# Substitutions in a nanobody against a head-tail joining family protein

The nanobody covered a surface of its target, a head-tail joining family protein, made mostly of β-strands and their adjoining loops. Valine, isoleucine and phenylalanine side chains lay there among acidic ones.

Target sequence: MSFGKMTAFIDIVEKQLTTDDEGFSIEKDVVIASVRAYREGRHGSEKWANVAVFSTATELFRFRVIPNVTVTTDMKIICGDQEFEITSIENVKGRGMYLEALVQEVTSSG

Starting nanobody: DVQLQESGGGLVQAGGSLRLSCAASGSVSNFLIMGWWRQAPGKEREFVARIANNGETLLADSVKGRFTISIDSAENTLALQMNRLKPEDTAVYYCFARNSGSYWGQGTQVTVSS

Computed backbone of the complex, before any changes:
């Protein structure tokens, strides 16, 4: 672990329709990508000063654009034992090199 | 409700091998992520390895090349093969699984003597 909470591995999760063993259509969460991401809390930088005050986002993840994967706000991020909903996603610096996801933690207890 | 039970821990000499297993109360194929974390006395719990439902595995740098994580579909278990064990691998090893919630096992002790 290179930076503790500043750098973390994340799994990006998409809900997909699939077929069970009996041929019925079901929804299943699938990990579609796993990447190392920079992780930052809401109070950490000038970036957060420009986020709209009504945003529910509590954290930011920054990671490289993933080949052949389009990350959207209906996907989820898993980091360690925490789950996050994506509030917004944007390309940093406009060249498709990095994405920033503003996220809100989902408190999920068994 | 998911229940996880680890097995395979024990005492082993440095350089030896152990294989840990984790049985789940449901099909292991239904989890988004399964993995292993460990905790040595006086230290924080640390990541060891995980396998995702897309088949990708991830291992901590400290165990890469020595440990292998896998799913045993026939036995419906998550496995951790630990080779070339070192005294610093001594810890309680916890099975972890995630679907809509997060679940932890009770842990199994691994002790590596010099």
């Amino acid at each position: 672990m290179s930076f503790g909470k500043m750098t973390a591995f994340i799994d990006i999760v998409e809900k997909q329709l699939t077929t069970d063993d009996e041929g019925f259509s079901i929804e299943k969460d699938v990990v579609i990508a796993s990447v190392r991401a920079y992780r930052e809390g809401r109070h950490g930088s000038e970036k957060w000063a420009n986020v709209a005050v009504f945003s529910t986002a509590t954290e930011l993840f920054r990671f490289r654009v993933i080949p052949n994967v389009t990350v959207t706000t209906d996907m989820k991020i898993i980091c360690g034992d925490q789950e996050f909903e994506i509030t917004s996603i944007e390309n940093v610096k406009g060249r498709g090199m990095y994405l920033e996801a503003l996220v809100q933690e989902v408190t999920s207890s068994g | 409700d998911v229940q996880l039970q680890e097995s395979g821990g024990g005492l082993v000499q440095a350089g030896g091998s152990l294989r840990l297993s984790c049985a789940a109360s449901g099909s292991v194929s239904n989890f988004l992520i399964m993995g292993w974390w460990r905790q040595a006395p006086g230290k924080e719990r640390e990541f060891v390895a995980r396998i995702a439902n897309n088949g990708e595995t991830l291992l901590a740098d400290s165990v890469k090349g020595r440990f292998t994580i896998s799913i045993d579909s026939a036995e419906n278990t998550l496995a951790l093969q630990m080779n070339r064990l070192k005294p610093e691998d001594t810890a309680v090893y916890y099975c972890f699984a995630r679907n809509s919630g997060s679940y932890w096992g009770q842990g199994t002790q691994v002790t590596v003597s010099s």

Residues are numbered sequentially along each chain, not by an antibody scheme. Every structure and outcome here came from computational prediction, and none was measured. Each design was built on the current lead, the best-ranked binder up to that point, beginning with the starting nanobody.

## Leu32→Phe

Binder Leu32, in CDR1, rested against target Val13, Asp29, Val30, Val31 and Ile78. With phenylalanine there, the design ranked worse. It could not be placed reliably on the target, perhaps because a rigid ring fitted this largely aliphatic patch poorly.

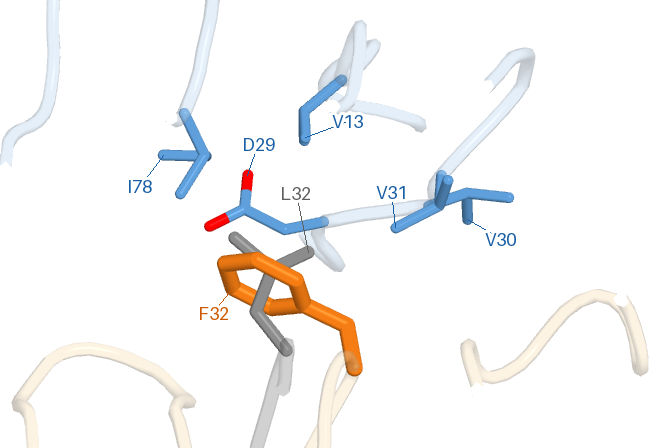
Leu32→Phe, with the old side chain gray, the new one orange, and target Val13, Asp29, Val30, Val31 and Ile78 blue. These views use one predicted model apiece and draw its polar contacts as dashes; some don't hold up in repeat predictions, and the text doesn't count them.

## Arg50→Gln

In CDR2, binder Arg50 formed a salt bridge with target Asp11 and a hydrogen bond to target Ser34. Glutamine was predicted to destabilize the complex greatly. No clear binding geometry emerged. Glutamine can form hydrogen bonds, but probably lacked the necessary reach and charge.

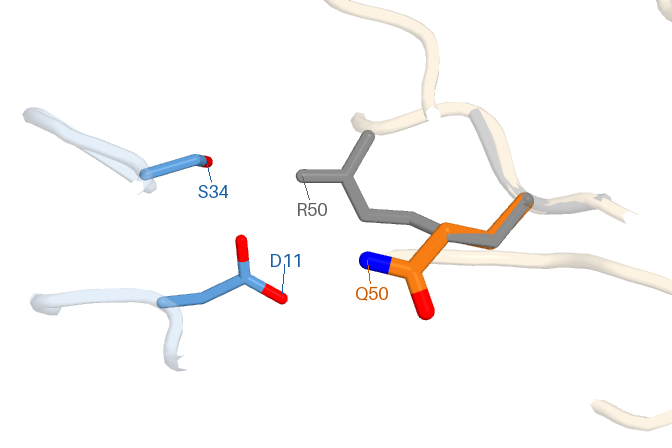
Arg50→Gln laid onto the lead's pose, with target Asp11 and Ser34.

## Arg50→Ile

- [TASK ITEM] Copy every entry exactly, leaving out the pictures.

- [FINISHED EXERCISE]
# Substitutions in a nanobody against a head-tail joining family protein

The nanobody covered a surface of its target, a head-tail joining family protein, made mostly of β-strands and their adjoining loops. Valine, isoleucine and phenylalanine side chains lay there among acidic ones.

Target sequence: MSFGKMTAFIDIVEKQLTTDDEGFSIEKDVVIASVRAYREGRHGSEKWANVAVFSTATELFRFRVIPNVTVTTDMKIICGDQEFEITSIENVKGRGMYLEALVQEVTSSG

Starting nanobody: DVQLQESGGGLVQAGGSLRLSCAASGSVSNFLIMGWWRQAPGKEREFVARIANNGETLLADSVKGRFTISIDSAENTLALQMNRLKPEDTAVYYCFARNSGSYWGQGTQVTVSS

Computed backbone of the complex, before any changes:
């Protein structure tokens, strides 16, 4: 672990329709990508000063654009034992090199 | 409700091998992520390895090349093969699984003597 909470591995999760063993259509969460991401809390930088005050986002993840994967706000991020909903996603610096996801933690207890 | 039970821990000499297993109360194929974390006395719990439902595995740098994580579909278990064990691998090893919630096992002790 290179930076503790500043750098973390994340799994990006998409809900997909699939077929069970009996041929019925079901929804299943699938990990579609796993990447190392920079992780930052809401109070950490000038970036957060420009986020709209009504945003529910509590954290930011920054990671490289993933080949052949389009990350959207209906996907989820898993980091360690925490789950996050994506509030917004944007390309940093406009060249498709990095994405920033503003996220809100989902408190999920068994 | 998911229940996880680890097995395979024990005492082993440095350089030896152990294989840990984790049985789940449901099909292991239904989890988004399964993995292993460990905790040595006086230290924080640390990541060891995980396998995702897309088949990708991830291992901590400290165990890469020595440990292998896998799913045993026939036995419906998550496995951790630990080779070339070192005294610093001594810890309680916890099975972890995630679907809509997060679940932890009770842990199994691994002790590596010099």
């Amino acid at each position: 672990m290179s930076f503790g909470k500043m750098t973390a591995f994340i799994d990006i999760v998409e809900k997909q329709l699939t077929t069970d063993d009996e041929g019925f259509s079901i929804e299943k969460d699938v990990v579609i990508a796993s990447v190392r991401a920079y992780r930052e809390g809401r109070h950490g930088s000038e970036k957060w000063a420009n986020v709209a005050v009504f945003s529910t986002a509590t954290e930011l993840f920054r990671f490289r654009v993933i080949p052949n994967v389009t990350v959207t706000t209906d996907m989820k991020i898993i980091c360690g034992d925490q789950e996050f909903e994506i509030t917004s996603i944007e390309n940093v610096k406009g060249r498709g090199m990095y994405l920033e996801a503003l996220v809100q933690e989902v408190t999920s207890s068994g | 409700d998911v229940q996880l039970q680890e097995s395979g821990g024990g005492l082993v000499q440095a350089g030896g091998s152990l294989r840990l297993s984790c049985a789940a109360s449901g099909s292991v194929s239904n989890f988004l992520i399964m993995g292993w974390w460990r905790q040595a006395p006086g230290k924080e719990r640390e990541f060891v390895a995980r396998i995702a439902n897309n088949g990708e595995t991830l291992l901590a740098d400290s165990v890469k090349g020595r440990f292998t994580i896998s799913i045993d579909s026939a036995e419906n278990t998550l496995a951790l093969q630990m080779n070339r064990l070192k005294p610093e691998d001594t810890a309680v090893y916890y099975c972890f699984a995630r679907n809509s919630g997060s679940y932890w096992g009770q842990g199994t002790q691994v002790t590596v003597s010099s």

Residues are numbered sequentially along each chain, not by an antibody scheme. Every structure and outcome here came from computational prediction, and none was measured. Each design was built on the current lead, the best-ranked binder up to that point, beginning with the starting nanobody.

## Leu32→Phe

Binder Leu32, in CDR1, rested against target Val13, Asp29, Val30, Val31 and Ile78. With phenylalanine there, the design ranked worse. It could not be placed reliably on the target, perhaps because a rigid ring fitted this largely aliphatic patch poorly.

Leu32→Phe, with the old side chain gray, the new one orange, and target Val13, Asp29, Val30, Val31 and Ile78 blue. These views use one predicted model apiece and draw its polar contacts as dashes; some don't hold up in repeat predictions, and the text doesn't count them.

## Arg50→Gln

In CDR2, binder Arg50 formed a salt bridge with target Asp11 and a hydrogen bond to target Ser34. Glutamine was predicted to destabilize the complex greatly. No clear binding geometry emerged. Glutamine can form hydrogen bonds, but probably lacked the necessary reach and charge.

Arg50→Gln laid onto the lead's pose, with target Asp11 and Ser34.

## Arg50→Ile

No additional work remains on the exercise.